During the earnings call, UPS CEO Tomé assured shareholders that the company has so far won back nearly 60% of the business it lost during those contract negotiations.
This directly contradicts the claim made by FedEx Chief Customer Officer Brie Carere in December that her company was "holding on to all of the share" it had taken from UPS.
‘A change in the way we work’
It wasn’t just the Teamsters saga that hurt the shipping company’s finances in 2023.
UPS reported an 8.3% decrease in its international business as well, mainly due to “softness in Europe,” as well as freight complications in the Red Sea region and the Panama and Suez Canals.
The company’s business surged to record levels in the early years of the pandemic as more people chose to shop online. But it has struggled to top that benchmark when consumers returned to in-person shopping and curbed their spending amid high inflation.
It tried to adapt by trimming employee headcount from 540,000 during the coronavirus peak to about 495,000 by the end of 2023, through attrition and reduced flying hours, rather than layoffs.
But, unfortunately for the UPS employees affected by the job cuts, leadership appears to have found new cost-saving ways to conduct business.

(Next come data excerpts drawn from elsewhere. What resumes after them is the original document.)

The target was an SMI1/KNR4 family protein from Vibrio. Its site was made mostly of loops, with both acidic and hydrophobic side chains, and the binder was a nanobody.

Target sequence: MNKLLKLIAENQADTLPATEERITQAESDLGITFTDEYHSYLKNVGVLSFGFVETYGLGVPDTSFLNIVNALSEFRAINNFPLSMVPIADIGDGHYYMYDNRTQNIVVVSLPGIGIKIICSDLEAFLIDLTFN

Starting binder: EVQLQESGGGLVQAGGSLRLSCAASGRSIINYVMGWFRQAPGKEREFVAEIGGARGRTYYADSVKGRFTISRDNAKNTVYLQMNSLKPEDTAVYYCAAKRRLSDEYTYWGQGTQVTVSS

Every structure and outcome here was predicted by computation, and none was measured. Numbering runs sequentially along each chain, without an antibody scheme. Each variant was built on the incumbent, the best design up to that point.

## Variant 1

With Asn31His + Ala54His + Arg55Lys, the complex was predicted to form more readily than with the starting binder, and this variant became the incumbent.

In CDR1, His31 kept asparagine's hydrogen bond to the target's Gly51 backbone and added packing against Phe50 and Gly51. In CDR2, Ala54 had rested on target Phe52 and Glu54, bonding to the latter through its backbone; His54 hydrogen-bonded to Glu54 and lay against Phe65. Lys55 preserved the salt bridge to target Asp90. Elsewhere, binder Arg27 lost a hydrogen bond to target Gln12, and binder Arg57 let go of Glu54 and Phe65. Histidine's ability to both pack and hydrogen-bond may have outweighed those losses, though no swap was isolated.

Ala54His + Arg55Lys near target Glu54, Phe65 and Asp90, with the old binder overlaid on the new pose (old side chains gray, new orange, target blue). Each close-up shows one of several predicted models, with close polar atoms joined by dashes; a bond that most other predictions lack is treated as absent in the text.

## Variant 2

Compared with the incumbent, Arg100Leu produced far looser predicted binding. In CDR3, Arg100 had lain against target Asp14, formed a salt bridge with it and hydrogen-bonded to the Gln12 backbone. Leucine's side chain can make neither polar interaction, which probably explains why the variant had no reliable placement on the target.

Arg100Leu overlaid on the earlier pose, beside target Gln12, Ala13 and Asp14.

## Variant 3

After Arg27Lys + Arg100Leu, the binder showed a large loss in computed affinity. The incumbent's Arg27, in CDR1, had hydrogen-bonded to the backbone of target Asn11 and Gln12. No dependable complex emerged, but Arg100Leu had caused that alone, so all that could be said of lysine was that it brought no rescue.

“It’s a change in the way we work,” said CFO Brian Newman. “As volume returns to the system, we don’t expect these jobs to come back. It’s changing the effective way that we operate.”
“We are going to fit our organization to our strategy and align our resources against what's wildly important,” said Tomé. “... we've identified new ways of working and are calling this Fit to Serve.”
UPS shares ended the day down over 8% and were flat in pre-market trading Wednesday.